[Items listed in a dataset]
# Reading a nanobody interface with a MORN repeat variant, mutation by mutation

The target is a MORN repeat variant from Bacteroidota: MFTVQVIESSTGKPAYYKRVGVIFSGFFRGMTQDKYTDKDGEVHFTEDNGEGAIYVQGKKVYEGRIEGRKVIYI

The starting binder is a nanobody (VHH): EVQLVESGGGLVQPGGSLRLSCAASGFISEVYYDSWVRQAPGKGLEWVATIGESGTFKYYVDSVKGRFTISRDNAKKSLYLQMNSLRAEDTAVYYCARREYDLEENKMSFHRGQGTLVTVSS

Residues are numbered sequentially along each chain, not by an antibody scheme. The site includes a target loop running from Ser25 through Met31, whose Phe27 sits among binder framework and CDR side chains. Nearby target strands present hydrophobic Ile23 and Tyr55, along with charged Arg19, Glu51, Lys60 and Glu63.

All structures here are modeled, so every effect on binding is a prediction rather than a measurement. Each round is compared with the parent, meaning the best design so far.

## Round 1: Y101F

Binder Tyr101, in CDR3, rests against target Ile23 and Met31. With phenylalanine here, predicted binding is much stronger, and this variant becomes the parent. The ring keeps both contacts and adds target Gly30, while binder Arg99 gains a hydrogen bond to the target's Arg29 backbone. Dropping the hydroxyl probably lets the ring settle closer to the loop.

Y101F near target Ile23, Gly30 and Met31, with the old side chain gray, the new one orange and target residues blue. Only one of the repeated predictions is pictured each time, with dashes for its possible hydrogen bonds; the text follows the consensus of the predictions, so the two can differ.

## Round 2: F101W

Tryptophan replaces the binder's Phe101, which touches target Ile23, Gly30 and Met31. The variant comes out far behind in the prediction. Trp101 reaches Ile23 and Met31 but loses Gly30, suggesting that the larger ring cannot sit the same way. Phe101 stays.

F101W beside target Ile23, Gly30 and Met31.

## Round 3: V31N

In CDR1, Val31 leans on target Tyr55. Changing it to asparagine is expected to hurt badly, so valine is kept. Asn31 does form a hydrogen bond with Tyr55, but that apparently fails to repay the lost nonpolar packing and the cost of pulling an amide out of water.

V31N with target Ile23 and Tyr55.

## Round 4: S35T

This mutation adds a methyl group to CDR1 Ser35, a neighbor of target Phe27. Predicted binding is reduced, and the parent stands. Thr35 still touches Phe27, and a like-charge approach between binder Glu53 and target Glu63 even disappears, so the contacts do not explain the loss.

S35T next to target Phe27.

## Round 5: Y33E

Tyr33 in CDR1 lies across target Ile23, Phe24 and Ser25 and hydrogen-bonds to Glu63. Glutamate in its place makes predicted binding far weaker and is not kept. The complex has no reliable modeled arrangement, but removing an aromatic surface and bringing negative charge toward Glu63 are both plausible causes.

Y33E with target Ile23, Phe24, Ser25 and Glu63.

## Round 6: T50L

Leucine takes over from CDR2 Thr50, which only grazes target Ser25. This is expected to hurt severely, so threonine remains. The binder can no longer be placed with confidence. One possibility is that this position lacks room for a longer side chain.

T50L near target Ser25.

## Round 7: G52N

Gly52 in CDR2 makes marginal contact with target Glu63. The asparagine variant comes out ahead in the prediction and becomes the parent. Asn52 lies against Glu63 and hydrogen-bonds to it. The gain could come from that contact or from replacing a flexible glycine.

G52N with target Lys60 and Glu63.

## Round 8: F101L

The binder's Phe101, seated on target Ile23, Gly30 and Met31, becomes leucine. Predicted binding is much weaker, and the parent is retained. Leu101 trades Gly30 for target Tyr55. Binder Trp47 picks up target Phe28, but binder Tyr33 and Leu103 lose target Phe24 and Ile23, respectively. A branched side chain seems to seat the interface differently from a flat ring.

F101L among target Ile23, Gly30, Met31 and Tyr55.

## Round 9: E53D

● **Work order**
The required output is every line of the entries, starting at the one that contains "F101L among target" and ending at the last, copied exactly.

● **Finished task**
F101L among target Ile23, Gly30, Met31 and Tyr55.

## Round 9: E53D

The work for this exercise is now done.